Could you talk about the origins of this novel?

I actually wrote the first draft of Fire Exit while I was writing Night of the Living Rez in 2015. I was studying at Dartmouth College at the time, and the idea for the novel came out of a class I was taking on tribal Indian law. I wondered what weird situations federal Indian law has created for Indigenous people. My wife isn’t Native, and I’m a quarter Penobscot, which makes our son ineligible to be enrolled in the tribe. I feel like there’s no Indigenous fiction out there that really talks about what it means to be Indigenous. Tommy Orange’s book There There came quite close, but nobody has ever gone head on with a novel that really thinks about blood quantum.

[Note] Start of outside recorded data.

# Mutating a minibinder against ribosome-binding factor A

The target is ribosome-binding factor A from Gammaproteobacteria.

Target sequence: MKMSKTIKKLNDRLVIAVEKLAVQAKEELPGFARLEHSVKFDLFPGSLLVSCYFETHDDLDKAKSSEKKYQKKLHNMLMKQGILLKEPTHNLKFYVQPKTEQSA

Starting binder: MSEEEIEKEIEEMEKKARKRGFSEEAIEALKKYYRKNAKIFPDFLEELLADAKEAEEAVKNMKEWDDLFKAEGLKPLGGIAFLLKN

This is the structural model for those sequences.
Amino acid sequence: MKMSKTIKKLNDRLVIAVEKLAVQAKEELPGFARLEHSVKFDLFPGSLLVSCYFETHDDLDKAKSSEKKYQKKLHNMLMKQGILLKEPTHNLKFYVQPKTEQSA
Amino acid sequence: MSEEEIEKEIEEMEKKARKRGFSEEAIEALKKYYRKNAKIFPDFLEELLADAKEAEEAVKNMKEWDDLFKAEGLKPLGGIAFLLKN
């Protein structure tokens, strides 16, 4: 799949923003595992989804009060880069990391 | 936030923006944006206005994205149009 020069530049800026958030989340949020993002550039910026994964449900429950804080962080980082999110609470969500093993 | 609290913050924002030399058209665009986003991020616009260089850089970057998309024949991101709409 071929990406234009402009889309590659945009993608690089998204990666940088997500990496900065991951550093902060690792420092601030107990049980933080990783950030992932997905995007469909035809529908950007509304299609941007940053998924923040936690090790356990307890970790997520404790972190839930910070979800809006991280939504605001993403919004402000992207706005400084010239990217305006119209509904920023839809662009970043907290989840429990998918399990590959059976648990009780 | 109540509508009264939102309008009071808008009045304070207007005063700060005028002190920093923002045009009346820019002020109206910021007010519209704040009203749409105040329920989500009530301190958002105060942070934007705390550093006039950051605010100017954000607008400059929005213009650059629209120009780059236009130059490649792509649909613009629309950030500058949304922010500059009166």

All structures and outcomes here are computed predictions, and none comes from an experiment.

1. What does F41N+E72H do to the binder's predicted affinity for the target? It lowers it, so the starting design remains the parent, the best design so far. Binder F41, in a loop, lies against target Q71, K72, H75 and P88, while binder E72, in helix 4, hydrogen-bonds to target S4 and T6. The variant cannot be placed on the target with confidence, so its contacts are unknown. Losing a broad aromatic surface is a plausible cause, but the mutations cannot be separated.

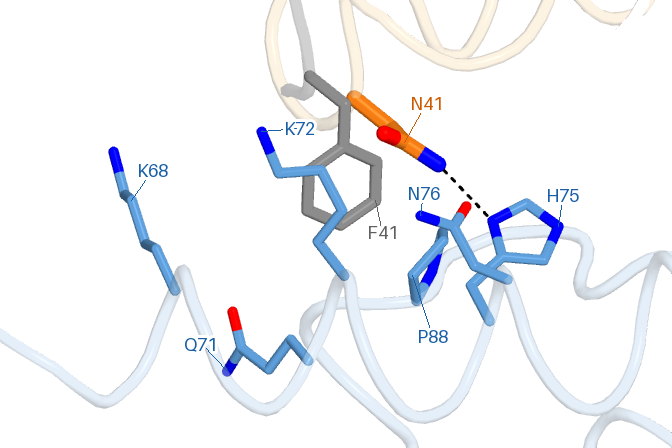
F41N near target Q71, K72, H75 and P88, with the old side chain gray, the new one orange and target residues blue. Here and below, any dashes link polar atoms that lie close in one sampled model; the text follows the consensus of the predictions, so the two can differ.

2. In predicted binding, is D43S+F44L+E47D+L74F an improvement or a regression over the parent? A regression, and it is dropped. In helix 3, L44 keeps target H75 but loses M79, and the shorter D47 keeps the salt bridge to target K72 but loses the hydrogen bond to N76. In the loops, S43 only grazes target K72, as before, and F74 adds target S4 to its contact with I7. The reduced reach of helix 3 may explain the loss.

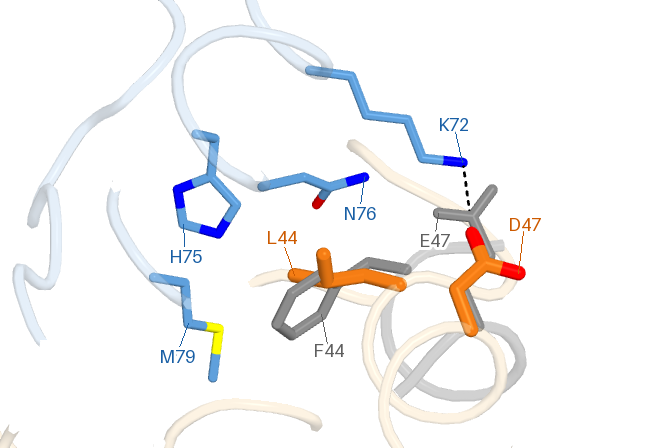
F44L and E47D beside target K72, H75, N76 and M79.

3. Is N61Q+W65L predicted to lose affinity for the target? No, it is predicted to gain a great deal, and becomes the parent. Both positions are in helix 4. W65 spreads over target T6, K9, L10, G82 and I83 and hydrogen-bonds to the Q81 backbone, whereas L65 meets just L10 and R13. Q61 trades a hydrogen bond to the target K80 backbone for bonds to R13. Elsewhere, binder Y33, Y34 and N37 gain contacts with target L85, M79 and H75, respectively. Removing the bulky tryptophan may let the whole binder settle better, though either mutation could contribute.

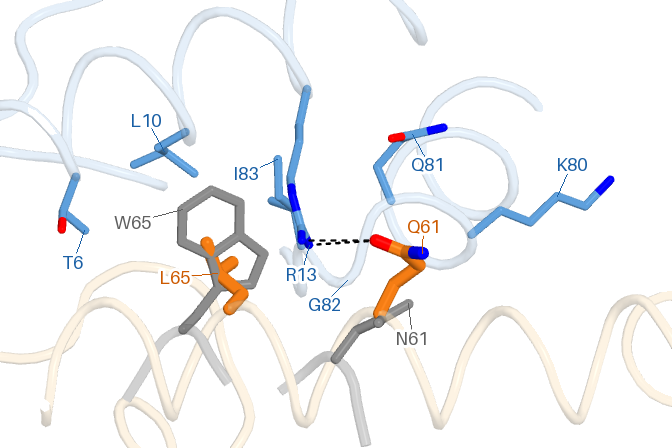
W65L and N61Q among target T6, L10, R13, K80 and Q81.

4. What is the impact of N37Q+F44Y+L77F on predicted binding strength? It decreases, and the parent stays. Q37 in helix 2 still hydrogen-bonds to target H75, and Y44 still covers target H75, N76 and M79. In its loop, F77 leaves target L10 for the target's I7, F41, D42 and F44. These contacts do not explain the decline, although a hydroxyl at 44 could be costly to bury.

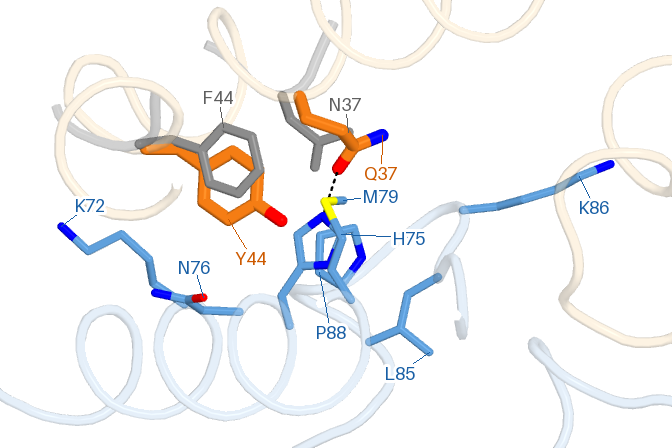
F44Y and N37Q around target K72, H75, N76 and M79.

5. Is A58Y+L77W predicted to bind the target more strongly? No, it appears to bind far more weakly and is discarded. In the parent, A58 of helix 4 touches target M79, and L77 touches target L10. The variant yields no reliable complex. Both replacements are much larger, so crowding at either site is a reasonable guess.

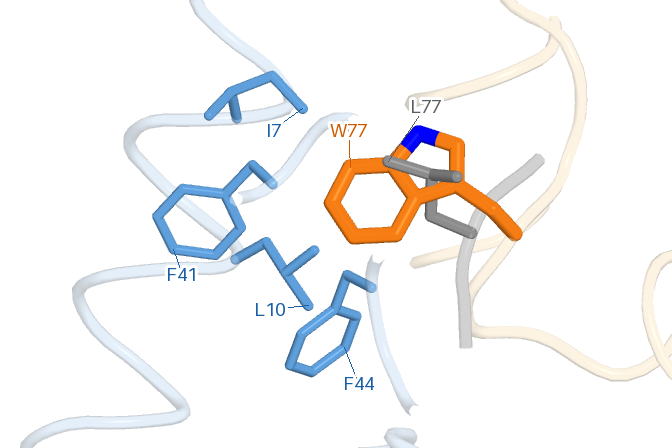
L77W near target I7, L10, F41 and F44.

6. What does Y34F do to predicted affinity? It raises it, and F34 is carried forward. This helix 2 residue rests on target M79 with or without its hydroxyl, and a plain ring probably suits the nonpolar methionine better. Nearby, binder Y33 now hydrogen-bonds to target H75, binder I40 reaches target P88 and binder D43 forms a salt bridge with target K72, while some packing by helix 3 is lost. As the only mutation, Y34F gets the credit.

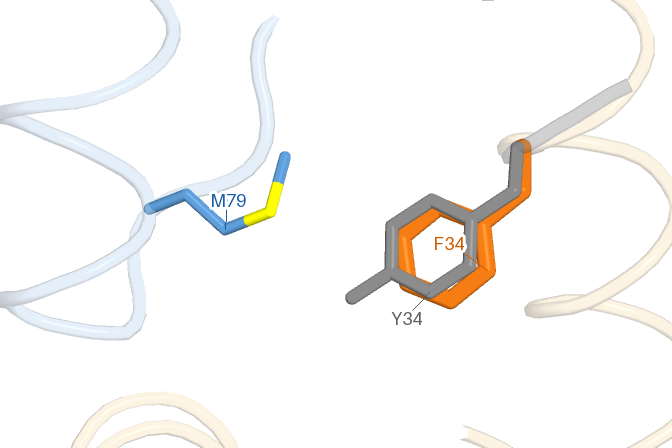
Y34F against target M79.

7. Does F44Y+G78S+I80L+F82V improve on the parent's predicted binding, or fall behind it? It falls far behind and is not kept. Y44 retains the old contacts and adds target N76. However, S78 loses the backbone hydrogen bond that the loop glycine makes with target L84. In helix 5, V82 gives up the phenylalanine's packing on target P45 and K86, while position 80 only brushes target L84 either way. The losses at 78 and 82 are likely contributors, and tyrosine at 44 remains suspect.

How did the experience of writing a novel differ from writing your debut story collection?

It was a different animal. With the story collection, I was able to dip in and out of it, but with the novel, it’s a marathon. I remember rewriting the book from scratch. Every morning, I would drop my wife off at work and have two hours before I had to teach a college class. I would sit for two hours at the table rewriting every day until I finished it.

How did you settle on the novel’s narrator, Charles, a figure who is both inside and outside of the Native community?

I started with the third-person omniscient, which is the worst thing you can do. It gave me the ability to jump anywhere I wanted but no boundaries. I tried to go outside of Charles and experiment with the different characters, but I kept finding myself coming back to him. And I also can’t think of an Indigenous book where the protagonist isn’t Native. With Charles, here’s this dude who grew up on the reservation and had to deal his entire life with being an outsider. To stay in that place gave me an immense ability to dramatize emotion. As a writer, that’s where I start. I need to create a foundation of emotion and then look for opportunities to introduce Indigenous elements. If you do it the other way around, it’s much easier for a commercialized market to be like, yeah, that is definitely Indigenous fiction.

Charles’s mother and daughter both undergo repeated courses of electroconvulsive therapy, the former for dementia, the latter for depression. How did you approach writing about this subject, which others have portrayed rather gruesomely?

I feel like a lot of people think of ECT as an outdated form of medicine, when it’s really not. It’s actually really useful. I’ve had close family members who have used ECT treatments for severe depression, and I’d bring my mother to get them when she was alive. Somebody reached out to me too who had read the book, and they commended me for not using ECT as a ploy but just letting it be a thing.